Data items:
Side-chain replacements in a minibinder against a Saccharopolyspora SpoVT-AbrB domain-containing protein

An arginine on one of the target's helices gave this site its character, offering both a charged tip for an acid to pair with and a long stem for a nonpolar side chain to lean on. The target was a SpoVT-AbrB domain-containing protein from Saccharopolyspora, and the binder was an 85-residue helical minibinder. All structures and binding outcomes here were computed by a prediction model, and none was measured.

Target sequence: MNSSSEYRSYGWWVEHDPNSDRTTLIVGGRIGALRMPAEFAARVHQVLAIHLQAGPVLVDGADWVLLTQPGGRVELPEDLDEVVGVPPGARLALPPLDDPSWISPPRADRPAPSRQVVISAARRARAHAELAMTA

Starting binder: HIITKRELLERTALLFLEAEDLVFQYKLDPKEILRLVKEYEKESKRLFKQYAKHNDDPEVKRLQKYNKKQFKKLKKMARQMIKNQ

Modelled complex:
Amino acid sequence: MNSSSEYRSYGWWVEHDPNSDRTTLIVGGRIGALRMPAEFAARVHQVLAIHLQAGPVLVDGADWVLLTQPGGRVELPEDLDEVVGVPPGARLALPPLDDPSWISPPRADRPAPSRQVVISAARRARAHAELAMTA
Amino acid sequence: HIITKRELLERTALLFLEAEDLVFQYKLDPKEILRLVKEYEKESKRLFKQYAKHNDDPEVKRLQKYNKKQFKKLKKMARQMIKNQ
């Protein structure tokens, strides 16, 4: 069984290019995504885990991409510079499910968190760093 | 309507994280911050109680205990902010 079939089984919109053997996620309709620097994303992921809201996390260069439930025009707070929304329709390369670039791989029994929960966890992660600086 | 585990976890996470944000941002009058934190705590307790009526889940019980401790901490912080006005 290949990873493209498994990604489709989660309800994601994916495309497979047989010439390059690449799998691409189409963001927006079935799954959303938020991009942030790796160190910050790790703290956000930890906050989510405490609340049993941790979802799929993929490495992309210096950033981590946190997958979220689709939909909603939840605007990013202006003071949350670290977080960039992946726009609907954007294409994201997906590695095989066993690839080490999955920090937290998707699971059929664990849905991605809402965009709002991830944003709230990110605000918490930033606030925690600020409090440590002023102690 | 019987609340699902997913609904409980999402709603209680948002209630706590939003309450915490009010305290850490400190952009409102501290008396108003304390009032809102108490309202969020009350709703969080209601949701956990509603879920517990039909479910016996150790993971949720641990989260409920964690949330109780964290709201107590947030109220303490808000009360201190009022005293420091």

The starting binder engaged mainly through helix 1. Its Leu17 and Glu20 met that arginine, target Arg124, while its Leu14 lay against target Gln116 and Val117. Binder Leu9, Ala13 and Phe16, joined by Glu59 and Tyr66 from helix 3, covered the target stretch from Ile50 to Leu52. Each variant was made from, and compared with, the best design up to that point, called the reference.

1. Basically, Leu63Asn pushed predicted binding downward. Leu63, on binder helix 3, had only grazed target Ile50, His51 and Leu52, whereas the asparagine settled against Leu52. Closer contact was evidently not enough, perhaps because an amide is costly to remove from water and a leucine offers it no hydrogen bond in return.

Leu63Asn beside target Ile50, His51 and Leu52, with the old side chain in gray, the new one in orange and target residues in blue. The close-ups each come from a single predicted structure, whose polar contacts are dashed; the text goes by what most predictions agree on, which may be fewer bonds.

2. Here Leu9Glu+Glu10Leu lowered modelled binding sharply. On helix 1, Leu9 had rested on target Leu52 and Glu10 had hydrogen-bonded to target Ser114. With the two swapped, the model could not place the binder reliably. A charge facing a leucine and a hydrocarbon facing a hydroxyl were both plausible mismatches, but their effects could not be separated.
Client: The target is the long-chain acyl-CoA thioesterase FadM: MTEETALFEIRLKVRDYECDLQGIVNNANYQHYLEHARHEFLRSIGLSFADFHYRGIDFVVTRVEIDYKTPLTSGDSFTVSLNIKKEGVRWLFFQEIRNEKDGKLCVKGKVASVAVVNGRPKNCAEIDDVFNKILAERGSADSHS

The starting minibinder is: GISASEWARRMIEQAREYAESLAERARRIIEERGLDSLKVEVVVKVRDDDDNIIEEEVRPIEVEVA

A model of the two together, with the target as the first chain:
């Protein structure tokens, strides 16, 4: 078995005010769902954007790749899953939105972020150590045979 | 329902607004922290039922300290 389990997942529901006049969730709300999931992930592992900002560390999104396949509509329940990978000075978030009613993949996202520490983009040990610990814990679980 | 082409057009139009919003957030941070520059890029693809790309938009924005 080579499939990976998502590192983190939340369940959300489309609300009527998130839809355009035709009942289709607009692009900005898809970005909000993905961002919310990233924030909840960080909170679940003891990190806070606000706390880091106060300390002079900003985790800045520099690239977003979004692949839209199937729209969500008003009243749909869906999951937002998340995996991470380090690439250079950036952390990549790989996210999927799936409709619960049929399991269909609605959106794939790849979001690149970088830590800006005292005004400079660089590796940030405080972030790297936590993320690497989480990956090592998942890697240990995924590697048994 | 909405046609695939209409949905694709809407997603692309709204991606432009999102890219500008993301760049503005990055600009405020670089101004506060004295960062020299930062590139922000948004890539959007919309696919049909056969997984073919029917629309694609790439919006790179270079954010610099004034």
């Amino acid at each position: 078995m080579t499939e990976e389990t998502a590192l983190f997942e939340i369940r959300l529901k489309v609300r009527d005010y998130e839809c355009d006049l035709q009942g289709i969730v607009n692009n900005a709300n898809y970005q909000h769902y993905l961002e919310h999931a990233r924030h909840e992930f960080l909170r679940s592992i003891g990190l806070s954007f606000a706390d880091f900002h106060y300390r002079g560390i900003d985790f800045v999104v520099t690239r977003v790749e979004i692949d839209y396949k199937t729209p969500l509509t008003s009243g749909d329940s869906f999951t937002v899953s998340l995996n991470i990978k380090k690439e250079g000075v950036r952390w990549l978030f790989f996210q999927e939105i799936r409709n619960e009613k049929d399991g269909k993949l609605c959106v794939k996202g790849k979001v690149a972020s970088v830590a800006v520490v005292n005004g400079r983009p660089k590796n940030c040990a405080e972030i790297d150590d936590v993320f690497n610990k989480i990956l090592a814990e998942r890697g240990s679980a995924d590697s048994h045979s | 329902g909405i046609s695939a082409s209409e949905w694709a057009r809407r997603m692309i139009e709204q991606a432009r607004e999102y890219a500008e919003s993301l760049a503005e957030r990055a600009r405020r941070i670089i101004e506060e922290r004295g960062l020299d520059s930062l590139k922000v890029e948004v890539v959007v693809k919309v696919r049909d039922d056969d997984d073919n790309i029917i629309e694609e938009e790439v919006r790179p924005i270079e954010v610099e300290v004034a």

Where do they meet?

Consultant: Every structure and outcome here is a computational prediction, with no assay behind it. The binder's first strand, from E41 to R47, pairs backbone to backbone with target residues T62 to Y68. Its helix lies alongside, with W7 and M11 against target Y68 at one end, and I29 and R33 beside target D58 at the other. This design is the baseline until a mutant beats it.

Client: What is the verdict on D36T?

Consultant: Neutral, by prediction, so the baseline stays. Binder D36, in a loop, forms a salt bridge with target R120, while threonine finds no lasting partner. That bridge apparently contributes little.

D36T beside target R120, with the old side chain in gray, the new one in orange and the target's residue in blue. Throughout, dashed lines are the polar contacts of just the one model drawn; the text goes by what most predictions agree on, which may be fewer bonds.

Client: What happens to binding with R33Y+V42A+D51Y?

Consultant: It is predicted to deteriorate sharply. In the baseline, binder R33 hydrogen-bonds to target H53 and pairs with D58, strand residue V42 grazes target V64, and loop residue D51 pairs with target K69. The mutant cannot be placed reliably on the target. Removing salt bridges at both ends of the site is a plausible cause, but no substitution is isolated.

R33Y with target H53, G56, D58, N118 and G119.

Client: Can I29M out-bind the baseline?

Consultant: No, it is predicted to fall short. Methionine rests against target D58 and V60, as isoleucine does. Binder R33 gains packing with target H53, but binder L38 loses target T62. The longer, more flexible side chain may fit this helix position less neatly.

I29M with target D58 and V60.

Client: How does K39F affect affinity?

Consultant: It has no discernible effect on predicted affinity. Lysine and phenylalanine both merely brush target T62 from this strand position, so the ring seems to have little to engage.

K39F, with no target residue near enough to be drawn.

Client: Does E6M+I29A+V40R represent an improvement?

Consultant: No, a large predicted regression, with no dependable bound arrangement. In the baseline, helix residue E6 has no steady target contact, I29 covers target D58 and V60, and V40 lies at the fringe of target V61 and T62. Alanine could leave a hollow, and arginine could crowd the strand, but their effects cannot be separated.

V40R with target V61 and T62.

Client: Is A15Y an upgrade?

**Your assignment:** Among the records above, extract exactly the lines from the line with "D36T beside target" to the line with "Consultant: It has", both lines included, and leave out the rest.

**Problem solution:**
D36T beside target R120, with the old side chain in gray, the new one in orange and the target's residue in blue. Throughout, dashed lines are the polar contacts of just the one model drawn; the text goes by what most predictions agree on, which may be fewer bonds.

Client: What happens to binding with R33Y+V42A+D51Y?

Consultant: It is predicted to deteriorate sharply. In the baseline, binder R33 hydrogen-bonds to target H53 and pairs with D58, strand residue V42 grazes target V64, and loop residue D51 pairs with target K69. The mutant cannot be placed reliably on the target. Removing salt bridges at both ends of the site is a plausible cause, but no substitution is isolated.

R33Y with target H53, G56, D58, N118 and G119.

Client: Can I29M out-bind the baseline?

Consultant: No, it is predicted to fall short. Methionine rests against target D58 and V60, as isoleucine does. Binder R33 gains packing with target H53, but binder L38 loses target T62. The longer, more flexible side chain may fit this helix position less neatly.

I29M with target D58 and V60.

Client: How does K39F affect affinity?

Consultant: It has no discernible effect on predicted affinity. Lysine and phenylalanine both merely brush target T62 from this strand position, so the ring seems to have little to engage.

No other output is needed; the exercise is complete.